Try it = Tell how many lines of the data below have the string "complex" in them. Say nothing more.

(Stored items from a collection)
++++++
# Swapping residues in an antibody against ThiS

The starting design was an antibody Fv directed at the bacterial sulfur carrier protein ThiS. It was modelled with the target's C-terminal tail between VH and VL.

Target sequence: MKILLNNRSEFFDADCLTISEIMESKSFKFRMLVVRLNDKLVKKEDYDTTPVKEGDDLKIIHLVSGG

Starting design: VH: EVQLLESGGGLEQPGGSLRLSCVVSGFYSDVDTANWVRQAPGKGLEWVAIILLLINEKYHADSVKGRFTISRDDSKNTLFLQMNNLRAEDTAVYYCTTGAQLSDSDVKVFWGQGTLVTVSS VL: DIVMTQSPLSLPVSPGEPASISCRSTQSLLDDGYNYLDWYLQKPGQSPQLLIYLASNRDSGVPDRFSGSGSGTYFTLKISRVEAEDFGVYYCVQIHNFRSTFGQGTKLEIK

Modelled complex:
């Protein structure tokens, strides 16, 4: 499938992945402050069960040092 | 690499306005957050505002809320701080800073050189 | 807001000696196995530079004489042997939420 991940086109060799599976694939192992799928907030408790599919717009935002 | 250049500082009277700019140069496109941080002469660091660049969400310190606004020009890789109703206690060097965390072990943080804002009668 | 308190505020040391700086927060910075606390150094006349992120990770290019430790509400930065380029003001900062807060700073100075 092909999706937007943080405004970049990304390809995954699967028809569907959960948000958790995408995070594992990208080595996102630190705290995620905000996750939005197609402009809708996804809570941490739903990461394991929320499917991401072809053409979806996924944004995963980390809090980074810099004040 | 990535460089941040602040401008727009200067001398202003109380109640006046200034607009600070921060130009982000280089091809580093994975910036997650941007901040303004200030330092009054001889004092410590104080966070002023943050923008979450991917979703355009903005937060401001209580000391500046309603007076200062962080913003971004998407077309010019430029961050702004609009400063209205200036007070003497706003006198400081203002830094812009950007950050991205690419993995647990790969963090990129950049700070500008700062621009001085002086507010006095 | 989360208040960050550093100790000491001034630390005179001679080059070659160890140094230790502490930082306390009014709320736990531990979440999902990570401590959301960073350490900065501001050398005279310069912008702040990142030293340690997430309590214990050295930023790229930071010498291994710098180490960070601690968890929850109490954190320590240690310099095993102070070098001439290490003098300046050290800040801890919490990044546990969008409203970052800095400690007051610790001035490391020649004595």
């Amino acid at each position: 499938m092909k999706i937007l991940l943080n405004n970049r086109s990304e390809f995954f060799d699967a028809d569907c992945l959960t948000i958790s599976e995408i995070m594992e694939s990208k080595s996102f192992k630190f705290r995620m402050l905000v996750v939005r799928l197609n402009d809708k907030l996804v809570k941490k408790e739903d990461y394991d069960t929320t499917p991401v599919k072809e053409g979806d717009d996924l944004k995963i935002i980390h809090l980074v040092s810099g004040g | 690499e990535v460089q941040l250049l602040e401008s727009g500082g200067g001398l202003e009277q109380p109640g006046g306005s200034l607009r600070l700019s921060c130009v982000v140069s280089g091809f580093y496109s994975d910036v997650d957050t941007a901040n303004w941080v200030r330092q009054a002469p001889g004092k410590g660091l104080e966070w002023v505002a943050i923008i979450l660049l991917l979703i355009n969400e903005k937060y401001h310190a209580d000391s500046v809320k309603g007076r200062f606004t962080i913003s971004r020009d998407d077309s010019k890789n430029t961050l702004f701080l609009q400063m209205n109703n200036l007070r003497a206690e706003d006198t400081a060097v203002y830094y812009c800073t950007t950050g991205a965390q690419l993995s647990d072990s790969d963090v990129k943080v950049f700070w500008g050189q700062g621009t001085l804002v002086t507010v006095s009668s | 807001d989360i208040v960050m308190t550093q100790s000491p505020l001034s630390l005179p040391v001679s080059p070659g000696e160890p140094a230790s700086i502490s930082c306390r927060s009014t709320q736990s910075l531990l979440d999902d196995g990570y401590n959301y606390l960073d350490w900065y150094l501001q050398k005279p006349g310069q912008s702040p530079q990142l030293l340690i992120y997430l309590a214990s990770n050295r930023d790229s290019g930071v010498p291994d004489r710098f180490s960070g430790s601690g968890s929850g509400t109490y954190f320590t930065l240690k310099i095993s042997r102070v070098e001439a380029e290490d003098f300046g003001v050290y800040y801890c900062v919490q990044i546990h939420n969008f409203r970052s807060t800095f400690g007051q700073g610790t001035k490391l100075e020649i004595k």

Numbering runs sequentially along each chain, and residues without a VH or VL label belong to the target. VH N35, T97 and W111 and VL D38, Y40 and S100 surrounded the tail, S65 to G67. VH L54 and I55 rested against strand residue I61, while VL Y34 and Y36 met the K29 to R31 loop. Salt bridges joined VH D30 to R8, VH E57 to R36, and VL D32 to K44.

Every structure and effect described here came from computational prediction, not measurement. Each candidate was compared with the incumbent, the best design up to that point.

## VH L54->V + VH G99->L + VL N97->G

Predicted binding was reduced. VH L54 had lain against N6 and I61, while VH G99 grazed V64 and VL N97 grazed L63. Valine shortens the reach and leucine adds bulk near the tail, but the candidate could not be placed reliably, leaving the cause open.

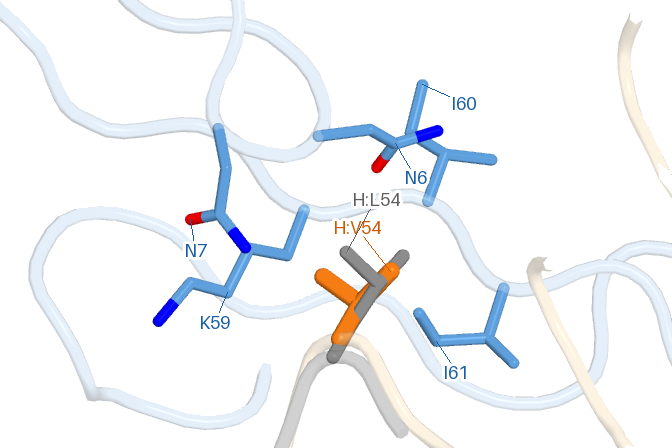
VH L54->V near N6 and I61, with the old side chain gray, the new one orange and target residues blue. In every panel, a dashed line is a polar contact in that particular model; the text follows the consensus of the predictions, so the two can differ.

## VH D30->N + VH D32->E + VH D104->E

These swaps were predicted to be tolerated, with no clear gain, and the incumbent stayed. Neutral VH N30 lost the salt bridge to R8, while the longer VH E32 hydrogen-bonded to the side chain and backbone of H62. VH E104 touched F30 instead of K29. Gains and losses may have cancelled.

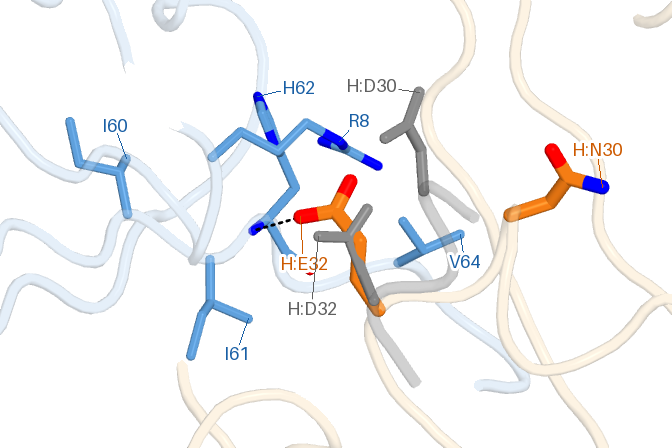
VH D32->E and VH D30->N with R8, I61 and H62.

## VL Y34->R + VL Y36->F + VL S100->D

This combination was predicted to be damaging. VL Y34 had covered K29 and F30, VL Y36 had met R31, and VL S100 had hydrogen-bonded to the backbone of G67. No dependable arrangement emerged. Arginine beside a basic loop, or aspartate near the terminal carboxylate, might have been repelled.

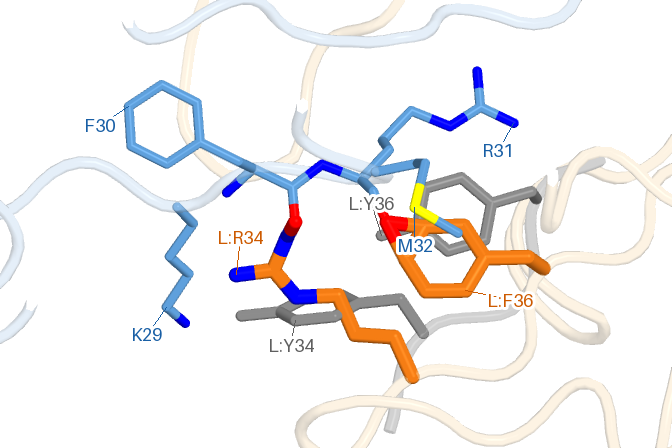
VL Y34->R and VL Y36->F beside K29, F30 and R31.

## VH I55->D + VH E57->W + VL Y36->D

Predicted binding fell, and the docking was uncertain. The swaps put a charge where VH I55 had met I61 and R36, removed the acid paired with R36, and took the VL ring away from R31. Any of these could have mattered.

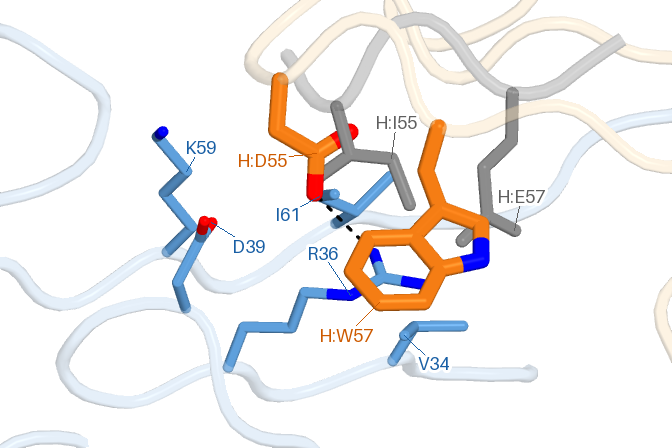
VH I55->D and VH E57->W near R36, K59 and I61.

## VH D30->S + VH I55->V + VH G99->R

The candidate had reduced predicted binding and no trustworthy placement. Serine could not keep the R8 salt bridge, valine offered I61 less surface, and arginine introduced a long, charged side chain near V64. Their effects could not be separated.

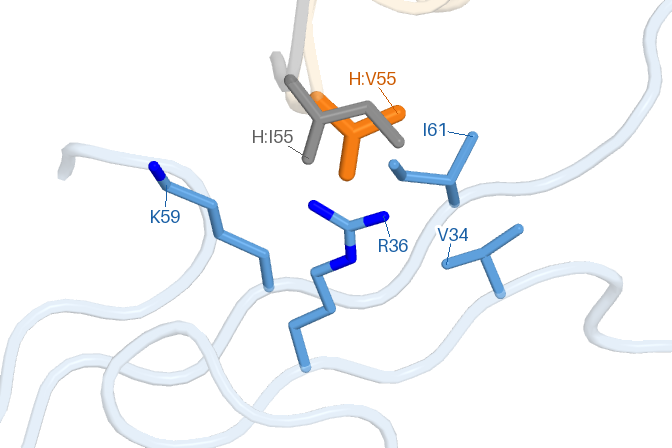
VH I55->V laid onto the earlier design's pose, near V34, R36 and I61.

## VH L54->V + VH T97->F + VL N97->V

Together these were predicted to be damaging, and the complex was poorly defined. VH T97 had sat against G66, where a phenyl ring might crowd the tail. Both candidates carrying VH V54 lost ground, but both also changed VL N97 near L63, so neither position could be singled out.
++++++
Output for this task = 2